Недвига родила дочь в начале июня, в праздник Ярило[13], потому и назвали ее Яриной. Из-за страшных разрывов Недвига долго не могла ходить самостоятельно, и Белаве часто приходилось водить ее во двор, приносить ей еду и питье в постель. Белава невольно жалела мачеху, с ужасом думая о том, что самой когда-нибудь придется испытать такие же мучения, но близости и понимания между ними так и не возникло.
Едва Белава достигла брачного возраста, ей стали подыскивать жениха. И нашли бы достойного, потому что девушка вобрала в себя всю славянскую красоту: круглолица, румяна, светлые брови вразлет, белоснежные пряди волос спускались до поясницы, зеленый омут глаз манил и притягивал. Природа не обидела ее, наделив здоровьем для вынашивания детей и несения нелегкой женской доли, но сама Белава сознательно отпугивала парней, держась с ними неприветливо и заносчиво, предпочитая гуляньям и утехам свое занятие знахарством.
Женихи чувствовали ее отчуждение и не спешили умыкнуть из родительского дома. Наконец отец, не желая больше терпеть вольностей, выдал ее замуж за первого, кто посватался.
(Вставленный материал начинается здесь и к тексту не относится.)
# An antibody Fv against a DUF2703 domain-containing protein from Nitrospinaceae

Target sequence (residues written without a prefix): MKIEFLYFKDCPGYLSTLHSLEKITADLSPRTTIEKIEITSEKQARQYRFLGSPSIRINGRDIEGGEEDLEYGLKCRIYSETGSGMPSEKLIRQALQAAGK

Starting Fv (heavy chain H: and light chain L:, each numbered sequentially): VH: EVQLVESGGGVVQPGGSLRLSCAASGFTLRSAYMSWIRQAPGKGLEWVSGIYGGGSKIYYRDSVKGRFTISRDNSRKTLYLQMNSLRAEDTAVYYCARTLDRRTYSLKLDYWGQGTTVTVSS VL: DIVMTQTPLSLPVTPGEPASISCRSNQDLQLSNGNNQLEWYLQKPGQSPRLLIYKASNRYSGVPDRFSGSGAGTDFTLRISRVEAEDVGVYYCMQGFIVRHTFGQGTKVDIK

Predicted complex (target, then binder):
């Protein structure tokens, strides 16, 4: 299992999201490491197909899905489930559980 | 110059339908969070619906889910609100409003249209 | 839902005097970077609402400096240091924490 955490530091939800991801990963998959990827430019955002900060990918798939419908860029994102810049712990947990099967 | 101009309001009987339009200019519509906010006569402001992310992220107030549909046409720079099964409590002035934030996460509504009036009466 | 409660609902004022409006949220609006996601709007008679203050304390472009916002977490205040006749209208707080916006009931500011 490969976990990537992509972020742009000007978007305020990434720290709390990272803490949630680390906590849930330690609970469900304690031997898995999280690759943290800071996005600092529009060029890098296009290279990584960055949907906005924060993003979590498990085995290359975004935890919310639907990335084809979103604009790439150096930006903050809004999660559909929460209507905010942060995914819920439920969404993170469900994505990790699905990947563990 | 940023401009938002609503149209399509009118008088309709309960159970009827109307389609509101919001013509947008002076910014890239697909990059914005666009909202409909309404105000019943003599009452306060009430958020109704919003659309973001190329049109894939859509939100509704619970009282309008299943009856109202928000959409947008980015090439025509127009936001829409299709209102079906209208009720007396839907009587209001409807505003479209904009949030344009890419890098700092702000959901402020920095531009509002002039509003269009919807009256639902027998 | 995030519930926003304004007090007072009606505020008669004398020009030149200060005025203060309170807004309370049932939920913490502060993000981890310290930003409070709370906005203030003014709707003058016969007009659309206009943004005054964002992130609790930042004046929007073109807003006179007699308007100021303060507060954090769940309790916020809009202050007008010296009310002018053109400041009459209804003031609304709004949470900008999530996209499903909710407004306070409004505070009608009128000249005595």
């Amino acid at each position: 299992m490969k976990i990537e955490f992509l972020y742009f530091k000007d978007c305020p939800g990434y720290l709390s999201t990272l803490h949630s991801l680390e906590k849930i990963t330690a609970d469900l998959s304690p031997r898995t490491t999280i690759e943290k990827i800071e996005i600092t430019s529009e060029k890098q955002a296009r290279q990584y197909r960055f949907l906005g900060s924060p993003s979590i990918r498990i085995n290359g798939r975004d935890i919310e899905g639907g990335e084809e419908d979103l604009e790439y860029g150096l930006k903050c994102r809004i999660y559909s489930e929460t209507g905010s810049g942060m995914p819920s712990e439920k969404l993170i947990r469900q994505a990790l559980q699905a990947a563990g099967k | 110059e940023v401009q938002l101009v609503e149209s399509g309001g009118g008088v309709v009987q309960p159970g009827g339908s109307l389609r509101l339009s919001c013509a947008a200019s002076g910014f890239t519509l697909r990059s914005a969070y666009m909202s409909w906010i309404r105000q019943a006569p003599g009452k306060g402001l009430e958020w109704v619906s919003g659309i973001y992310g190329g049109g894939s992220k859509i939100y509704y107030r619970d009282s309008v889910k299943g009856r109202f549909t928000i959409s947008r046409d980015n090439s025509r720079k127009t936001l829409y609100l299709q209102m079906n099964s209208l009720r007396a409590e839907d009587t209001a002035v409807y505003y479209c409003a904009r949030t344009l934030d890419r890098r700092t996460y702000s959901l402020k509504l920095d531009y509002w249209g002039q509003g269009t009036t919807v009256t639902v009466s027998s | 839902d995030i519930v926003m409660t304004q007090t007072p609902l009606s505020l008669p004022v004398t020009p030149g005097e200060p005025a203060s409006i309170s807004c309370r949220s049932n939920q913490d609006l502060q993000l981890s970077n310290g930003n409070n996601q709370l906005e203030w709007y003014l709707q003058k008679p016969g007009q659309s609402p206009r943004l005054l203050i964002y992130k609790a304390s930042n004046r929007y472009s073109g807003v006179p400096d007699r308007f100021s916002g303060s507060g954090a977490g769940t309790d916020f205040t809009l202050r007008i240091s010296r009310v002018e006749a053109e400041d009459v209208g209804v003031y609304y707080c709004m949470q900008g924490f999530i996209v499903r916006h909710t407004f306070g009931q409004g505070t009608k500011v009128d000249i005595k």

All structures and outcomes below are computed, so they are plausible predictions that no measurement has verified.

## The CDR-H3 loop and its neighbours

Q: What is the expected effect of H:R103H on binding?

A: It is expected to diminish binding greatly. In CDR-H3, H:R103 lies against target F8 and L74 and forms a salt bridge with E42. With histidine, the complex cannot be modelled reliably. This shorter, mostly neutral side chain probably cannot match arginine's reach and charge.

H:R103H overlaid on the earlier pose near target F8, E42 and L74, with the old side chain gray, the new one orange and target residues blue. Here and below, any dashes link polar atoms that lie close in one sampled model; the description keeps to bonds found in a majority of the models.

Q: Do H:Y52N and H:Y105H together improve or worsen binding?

Жених был на тридцать лет старше Белавы. Он имел трех сыновей – двух женатых и одного холостого, – четырех снох и внуков несчетно. Белаве и пожаловаться было некому – единственная заступница, бабушка, к этому времени уже умерла.
Белава навсегда запомнила тот злополучный день, когда стала женой. С утра мачеха послала ее к реке полоскать белье. Только девушка наклонилась над водой, из кустов выскочил старец: волосы и борода седые, косматые, нечесаные, лицо серое, в морщинах. С перепугу Белава не признала жениха. Впрочем, она и видела его всего один раз, когда он приходил свататься, а она отказала ему, гордо вздернув подбородок.
Отец тогда вмешался, сердито прикрикнув на нее: «Молчать, хватит семью позорить. У меня вторая дочь растет. Ей что же, до старости ждать, когда ты замуж выйдешь?» Девушка расплакалась и дала согласие.